Partisan 'game of chicken' over jobless benefits, tax cuts
Every week, another 80,000 jobless workers run out of their unemployment benefits.
They then either rely on a spouse's earnings, find a job, use up more of their savings and other assets, go on welfare, maybe get food stamps for a few months, head home to parents, or end up on the street.
That's because the leaderships of the Senate and the House are at loggerheads over extending unemployment benefits by 13 weeks.
"It's a big game of chicken," says Wendell Primus of the Center on Budget and Policy Priorities (CBPP), a Washington think tank.
Neither Democrats nor Republicans want to seem heartless over helping out those who have lost their jobs. Both parties have an eye on congressional elections in the fall.
But the Republican leadership of the House also wants to get through a new package of tax cuts, and it is using the unemployment-benefit extension for leverage to win its passage in the Democratic-controlled Senate.
Because of the extra difficulty of finding work in a recession, Congress usually extends by 13 weeks the 26-week limit for unemployment benefits set by most states. Disputes in Congress over a stimulus package for the stalled economy have already delayed action this time for five months.
Early this month, the Senate unanimously passed a bill extending the jobless benefits. How was this bipartisan cooperation achieved?
Unable to get sufficient Republican votes to pass what he considered a reasonable stimulus package that included the extension, Senate majority leader Thomas Daschle of South Dakota put forward the extension provision alone.
To ensure Republican support, it didn't include extra features that many Democrats wanted, such as raising weekly benefits by $25 and making more of the newly jobless eligible for benefits.
In contrast, the House passed on Valentine's Day a revived Republican-sponsored bill that includes, beside the benefit extension, tax cuts and increased spending costing $154 billion over the next decade.
Here's where the politically risky game of chicken arises.

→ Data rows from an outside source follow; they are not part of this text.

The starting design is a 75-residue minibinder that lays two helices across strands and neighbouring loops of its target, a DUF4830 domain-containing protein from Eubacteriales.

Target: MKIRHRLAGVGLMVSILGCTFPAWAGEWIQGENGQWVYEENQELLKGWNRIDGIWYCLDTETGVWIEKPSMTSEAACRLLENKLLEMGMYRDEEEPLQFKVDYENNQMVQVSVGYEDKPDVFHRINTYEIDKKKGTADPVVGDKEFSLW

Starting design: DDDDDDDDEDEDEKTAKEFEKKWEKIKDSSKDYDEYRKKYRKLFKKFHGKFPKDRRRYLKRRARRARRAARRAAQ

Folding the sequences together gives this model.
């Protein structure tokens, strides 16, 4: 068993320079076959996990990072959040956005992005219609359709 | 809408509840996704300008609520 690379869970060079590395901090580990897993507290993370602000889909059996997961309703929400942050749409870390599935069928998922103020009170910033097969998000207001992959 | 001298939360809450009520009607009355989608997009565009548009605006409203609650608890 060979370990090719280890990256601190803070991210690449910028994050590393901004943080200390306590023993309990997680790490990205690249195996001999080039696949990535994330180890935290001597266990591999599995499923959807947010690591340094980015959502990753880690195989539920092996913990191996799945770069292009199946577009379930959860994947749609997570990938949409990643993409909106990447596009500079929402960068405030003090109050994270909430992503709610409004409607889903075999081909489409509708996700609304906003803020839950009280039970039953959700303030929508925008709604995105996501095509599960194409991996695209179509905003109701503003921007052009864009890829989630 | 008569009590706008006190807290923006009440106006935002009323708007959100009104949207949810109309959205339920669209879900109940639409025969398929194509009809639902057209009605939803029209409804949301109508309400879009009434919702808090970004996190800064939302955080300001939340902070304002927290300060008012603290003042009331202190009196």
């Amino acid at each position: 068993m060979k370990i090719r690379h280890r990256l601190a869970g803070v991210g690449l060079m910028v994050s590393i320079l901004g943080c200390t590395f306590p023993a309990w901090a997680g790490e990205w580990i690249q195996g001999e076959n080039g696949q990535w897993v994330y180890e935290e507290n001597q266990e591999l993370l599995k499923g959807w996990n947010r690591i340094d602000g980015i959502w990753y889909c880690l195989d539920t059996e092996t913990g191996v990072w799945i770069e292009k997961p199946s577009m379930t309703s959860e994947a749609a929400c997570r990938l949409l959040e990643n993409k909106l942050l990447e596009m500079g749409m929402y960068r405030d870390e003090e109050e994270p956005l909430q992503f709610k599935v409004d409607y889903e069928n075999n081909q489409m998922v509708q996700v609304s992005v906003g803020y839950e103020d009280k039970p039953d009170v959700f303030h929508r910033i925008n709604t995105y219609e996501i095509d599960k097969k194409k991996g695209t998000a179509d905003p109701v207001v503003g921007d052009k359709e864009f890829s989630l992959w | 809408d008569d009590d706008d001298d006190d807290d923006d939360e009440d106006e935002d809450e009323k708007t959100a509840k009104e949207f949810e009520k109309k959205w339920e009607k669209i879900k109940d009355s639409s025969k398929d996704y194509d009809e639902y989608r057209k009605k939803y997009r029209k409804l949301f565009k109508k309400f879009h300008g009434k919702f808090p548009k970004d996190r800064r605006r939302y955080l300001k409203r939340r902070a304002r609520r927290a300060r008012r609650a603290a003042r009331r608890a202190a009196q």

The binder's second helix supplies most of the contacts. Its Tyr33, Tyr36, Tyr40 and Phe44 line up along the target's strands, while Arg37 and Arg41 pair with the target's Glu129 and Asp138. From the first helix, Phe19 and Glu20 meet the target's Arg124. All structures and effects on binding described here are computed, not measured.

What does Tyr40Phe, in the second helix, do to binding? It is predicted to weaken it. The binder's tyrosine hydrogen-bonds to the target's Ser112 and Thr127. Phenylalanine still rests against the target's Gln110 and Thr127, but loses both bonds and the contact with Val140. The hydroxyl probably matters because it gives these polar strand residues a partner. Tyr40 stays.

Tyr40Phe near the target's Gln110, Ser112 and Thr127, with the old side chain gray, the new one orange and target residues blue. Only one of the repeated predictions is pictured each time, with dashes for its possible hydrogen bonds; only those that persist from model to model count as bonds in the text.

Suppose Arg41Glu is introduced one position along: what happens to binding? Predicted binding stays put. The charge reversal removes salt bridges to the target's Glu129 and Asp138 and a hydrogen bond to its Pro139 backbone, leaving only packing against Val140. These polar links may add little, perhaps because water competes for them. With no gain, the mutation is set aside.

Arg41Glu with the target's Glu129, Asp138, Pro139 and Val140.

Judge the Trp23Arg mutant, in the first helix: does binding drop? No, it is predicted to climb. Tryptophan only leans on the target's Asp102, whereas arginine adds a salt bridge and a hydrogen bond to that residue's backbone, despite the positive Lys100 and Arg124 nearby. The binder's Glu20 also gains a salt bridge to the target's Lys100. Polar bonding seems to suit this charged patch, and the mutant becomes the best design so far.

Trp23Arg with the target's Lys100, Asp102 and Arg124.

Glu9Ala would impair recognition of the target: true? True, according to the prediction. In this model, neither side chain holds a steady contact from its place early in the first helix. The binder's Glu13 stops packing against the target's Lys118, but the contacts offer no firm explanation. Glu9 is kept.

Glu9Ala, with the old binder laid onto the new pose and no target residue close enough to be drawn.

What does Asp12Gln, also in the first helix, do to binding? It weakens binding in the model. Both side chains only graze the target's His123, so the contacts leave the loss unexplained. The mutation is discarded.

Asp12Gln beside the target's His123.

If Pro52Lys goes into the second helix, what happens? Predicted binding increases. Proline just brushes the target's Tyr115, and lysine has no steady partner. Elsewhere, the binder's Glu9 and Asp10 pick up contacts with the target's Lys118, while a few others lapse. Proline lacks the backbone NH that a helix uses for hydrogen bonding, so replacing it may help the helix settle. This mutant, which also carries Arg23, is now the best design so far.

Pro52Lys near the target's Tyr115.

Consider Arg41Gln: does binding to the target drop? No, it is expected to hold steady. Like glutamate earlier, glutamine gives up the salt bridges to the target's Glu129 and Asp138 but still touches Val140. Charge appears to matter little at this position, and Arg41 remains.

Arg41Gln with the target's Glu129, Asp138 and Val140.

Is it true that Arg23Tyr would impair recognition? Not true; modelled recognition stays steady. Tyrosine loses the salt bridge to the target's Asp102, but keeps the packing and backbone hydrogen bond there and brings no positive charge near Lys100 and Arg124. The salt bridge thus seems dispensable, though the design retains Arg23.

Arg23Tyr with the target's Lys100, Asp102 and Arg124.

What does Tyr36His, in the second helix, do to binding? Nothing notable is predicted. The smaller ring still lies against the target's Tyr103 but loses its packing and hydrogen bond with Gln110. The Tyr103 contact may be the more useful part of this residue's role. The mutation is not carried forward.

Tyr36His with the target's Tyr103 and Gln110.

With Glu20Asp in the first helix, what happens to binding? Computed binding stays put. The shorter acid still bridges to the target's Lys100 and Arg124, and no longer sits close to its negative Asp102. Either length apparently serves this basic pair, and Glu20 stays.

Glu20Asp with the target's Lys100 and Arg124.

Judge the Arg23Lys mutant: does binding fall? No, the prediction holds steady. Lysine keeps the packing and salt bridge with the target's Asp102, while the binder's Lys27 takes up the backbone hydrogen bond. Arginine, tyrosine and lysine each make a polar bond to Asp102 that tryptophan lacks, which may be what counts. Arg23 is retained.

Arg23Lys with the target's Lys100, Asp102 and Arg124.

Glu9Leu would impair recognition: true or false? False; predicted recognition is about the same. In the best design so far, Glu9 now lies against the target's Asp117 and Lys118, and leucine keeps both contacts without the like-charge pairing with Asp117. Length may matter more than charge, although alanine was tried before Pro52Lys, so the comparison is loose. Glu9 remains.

House Ways and Means Chairman William Thomas of California hopes to force Senator Daschle into sending the bill to a conference committee from both houses, where Republicans might succeed in keeping some of their proposals in the combined bill that emerges.
Congress reconvenes today after the Presidents' Day holiday. So far, Mr. Daschle hasn't taken the conference bait.
Republican leaders had argued that their tax cuts were an insurance package needed to assure a vigorous recovery. But the nonpartisan Congressional Budget Office issued a study that ranked all but one of the Republican measures as packing little if any short-term economic stimulus.
Further, the economy appears to be picking up without extra federal help.
Now the Republican tune has changed somewhat.
"Businesses still need incentives to invest and to create jobs," Mr. Thomas stated. The more than 2 million Americans who have lost their jobs since the recession began last March "need more than unemployment, more than welfare. They need paychecks."
To the Democrats, though, the House package is just more tax breaks for corporations and the already prosperous. The close connections of the White House to Enron Corp. may make the Democratic charge more persuasive to some voters.
About 88 percent of the cost of the House package in the next six years consists of tax cuts.
Among these, the acceleration of the income-tax-rate cuts in last June's tax-reduction bill would cost $51 billion over 10 years, the CBPP calculates. The 27 percent tax rate, now scheduled to fall to 25 percent in 2004 and 2006, would happen right away. These savings would go to the top one-quarter of tax filers, with the largest gains for the top 5 percent.
Another $40 billion would go to business in the form of faster tax write-offs on various purchases and investments and the elimination of much of the corporate "alternative minimum tax."
This latter provision created a political storm as part of earlier versions of the tax-cut bill, because a number of corporations would receive billions of tax credits. Enron would get $254 million.
The 13-week extension of unemployment benefits would cost $13 billion in its first years. But $9.5 billion of that would come back with higher payroll revenues as the recovery picked up speed.
Though all but one Republican in the House voted for the combined tax-cut/unemployment-benefit measure, Washington observers say the House Republicans are divided over the merits of the Thomas strategy.
It's easy to see why.
Republicans may talk of "philosophical differences" in the bills.
Democrats, though, will no doubt paint the Republicans as the party of the rich and of powerful corporations. They will say further tax cuts will worsen the federal budget deficit, endangering Social Security.